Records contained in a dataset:
.....

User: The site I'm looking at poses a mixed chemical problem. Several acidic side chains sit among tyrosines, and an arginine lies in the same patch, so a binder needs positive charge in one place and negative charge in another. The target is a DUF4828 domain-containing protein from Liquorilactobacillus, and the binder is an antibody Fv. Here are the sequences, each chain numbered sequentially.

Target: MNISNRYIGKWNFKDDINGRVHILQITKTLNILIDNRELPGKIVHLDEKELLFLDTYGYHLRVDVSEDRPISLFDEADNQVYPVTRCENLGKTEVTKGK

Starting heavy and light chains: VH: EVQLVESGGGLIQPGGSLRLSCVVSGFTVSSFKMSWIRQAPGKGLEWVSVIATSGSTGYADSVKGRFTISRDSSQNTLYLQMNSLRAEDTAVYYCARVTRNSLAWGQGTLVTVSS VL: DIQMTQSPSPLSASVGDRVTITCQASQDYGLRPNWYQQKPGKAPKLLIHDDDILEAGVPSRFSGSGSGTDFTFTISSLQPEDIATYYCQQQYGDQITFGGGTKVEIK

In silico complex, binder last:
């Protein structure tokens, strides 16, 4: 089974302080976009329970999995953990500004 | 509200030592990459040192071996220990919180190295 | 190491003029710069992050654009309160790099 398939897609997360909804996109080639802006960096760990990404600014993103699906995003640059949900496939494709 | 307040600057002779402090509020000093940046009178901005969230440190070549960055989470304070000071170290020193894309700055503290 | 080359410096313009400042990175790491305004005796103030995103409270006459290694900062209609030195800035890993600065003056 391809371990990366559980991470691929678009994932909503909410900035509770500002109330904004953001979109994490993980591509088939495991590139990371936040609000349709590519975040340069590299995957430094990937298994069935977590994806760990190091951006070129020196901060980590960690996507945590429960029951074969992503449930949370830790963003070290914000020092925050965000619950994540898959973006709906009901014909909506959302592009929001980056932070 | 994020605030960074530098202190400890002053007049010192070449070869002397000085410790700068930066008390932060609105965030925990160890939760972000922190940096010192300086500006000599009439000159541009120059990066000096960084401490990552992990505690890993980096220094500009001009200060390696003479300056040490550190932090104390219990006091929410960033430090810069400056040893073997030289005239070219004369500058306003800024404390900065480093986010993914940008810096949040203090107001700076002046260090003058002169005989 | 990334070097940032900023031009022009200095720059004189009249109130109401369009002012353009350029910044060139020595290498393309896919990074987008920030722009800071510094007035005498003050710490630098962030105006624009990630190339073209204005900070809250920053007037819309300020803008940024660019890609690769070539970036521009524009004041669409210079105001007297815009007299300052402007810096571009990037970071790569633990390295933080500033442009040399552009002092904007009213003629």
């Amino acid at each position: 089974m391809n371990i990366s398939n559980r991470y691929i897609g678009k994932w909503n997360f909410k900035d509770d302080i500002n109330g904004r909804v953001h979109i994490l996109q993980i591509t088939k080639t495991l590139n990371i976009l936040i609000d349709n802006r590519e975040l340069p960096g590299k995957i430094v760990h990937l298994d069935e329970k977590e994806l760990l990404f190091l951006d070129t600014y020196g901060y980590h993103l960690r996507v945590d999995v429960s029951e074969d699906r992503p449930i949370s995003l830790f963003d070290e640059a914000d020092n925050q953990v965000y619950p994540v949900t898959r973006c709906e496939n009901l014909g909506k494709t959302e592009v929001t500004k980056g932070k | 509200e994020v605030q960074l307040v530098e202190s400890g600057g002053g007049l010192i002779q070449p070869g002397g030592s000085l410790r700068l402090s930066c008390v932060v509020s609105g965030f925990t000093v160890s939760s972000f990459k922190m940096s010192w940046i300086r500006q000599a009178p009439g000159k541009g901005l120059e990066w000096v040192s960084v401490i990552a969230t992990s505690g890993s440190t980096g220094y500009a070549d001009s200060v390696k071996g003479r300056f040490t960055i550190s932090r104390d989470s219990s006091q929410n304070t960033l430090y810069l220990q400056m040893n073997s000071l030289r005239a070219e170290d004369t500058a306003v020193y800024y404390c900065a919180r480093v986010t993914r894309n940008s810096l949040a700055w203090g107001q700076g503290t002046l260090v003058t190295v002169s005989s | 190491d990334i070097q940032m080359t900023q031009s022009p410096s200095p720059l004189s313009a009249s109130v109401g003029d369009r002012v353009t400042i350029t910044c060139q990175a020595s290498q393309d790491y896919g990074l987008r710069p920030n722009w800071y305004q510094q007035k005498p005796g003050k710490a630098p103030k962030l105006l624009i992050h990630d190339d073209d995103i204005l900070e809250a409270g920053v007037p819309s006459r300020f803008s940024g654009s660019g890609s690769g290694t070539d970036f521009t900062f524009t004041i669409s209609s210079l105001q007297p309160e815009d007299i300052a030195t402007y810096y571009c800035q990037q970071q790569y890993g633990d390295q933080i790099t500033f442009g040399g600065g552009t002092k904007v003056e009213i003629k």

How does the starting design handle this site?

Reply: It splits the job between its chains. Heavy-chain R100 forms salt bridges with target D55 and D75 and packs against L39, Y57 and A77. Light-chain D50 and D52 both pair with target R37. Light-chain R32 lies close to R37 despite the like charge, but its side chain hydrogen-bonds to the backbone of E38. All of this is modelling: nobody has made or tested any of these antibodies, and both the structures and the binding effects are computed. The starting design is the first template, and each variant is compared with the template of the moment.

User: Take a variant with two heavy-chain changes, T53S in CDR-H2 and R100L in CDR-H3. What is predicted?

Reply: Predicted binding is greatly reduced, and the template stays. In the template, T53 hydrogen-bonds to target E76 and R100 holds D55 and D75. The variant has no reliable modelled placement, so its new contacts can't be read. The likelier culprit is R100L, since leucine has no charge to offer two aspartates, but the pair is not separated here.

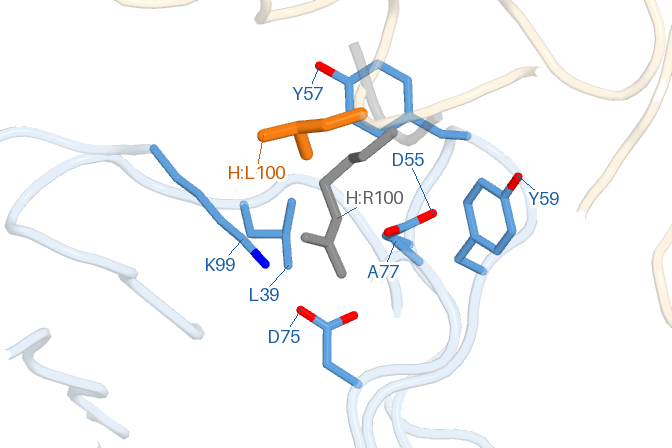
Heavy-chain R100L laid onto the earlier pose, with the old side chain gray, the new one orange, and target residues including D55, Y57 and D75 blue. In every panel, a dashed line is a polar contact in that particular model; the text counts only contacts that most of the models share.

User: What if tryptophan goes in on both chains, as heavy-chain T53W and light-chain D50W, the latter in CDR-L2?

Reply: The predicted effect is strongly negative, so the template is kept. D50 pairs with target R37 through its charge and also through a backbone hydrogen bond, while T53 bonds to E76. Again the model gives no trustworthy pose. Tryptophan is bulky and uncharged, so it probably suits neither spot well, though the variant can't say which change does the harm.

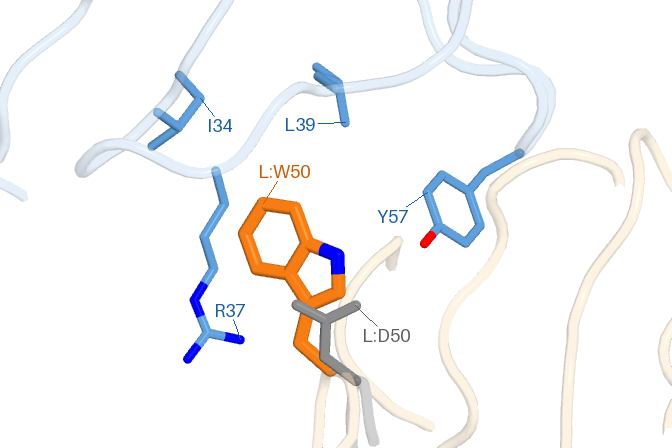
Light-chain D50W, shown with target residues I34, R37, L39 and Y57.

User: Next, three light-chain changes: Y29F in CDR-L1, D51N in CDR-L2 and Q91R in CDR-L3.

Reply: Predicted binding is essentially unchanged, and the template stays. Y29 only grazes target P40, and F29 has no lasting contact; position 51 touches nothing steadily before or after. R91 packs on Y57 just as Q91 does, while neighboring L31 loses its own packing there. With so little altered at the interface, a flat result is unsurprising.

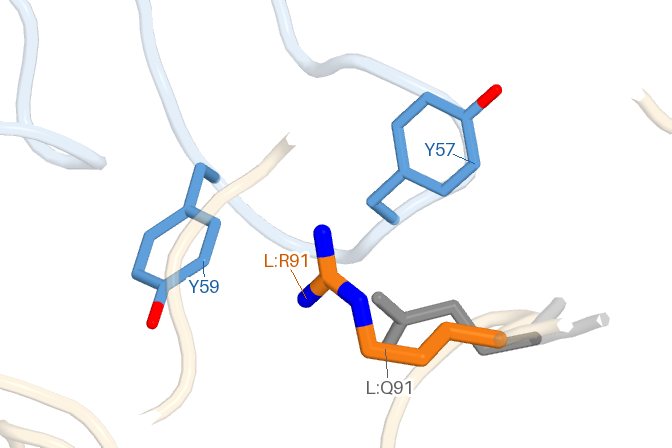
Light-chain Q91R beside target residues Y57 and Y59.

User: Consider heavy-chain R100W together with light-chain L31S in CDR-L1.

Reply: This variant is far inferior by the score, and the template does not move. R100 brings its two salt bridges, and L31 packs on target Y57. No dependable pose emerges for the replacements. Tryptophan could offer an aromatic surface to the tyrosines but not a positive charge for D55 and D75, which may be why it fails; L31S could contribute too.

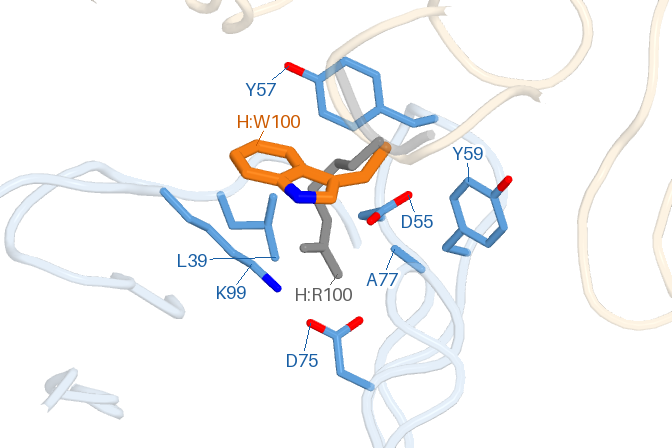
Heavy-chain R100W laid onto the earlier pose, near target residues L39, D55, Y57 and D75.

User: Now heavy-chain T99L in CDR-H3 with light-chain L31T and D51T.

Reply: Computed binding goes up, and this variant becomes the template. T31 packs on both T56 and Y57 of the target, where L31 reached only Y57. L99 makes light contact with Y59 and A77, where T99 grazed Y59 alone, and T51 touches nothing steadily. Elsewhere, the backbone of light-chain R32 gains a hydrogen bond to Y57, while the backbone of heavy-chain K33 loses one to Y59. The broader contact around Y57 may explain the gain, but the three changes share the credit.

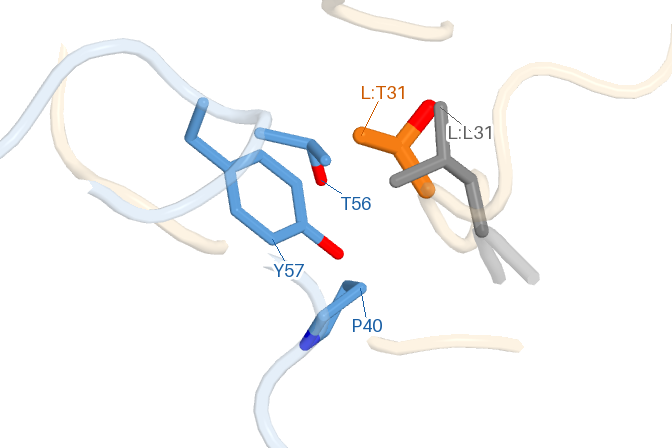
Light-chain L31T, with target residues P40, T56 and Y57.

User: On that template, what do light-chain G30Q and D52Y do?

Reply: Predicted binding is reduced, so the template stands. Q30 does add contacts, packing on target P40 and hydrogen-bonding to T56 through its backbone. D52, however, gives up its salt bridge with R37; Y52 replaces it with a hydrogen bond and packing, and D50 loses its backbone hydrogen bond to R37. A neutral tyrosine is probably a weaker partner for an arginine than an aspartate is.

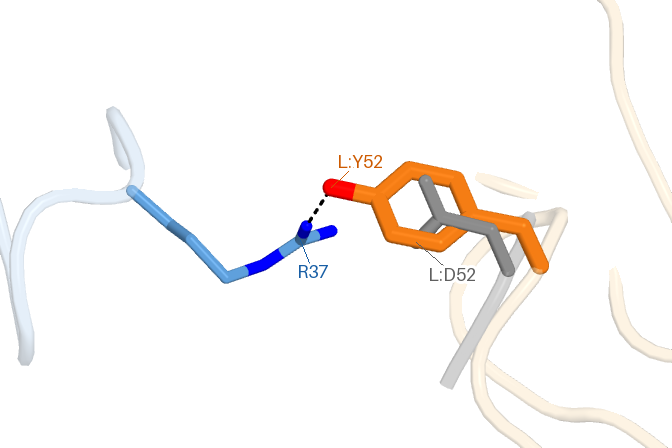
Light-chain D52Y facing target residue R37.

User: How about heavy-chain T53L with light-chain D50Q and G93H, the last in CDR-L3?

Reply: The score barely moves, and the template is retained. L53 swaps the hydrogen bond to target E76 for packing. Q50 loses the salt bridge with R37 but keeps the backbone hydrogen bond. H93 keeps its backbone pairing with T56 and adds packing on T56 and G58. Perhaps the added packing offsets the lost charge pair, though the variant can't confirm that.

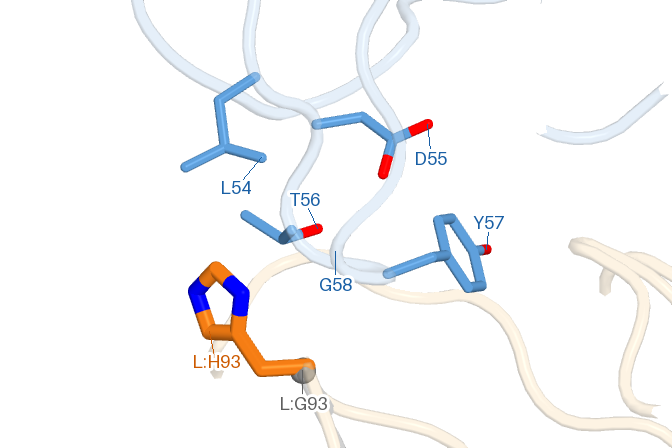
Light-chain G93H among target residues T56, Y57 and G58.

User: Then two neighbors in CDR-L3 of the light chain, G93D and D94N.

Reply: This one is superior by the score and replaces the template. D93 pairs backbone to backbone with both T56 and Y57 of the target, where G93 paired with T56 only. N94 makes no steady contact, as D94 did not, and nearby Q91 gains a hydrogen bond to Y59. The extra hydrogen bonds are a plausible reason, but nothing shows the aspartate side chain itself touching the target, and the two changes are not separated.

.....

# [What is expected]
Transcribe exactly the lines above, beginning at the one with "User: Next, three" and going up to and including the one with "Reply: This variant". Pictures do not belong in the copy.

# [Written response]
User: Next, three light-chain changes: Y29F in CDR-L1, D51N in CDR-L2 and Q91R in CDR-L3.

Reply: Predicted binding is essentially unchanged, and the template stays. Y29 only grazes target P40, and F29 has no lasting contact; position 51 touches nothing steadily before or after. R91 packs on Y57 just as Q91 does, while neighboring L31 loses its own packing there. With so little altered at the interface, a flat result is unsurprising.

Light-chain Q91R beside target residues Y57 and Y59.

User: Consider heavy-chain R100W together with light-chain L31S in CDR-L1.

Reply: This variant is far inferior by the score, and the template does not move. R100 brings its two salt bridges, and L31 packs on target Y57. No dependable pose emerges for the replacements. Tryptophan could offer an aromatic surface to the tyrosines but not a positive charge for D55 and D75, which may be why it fails; L31S could contribute too.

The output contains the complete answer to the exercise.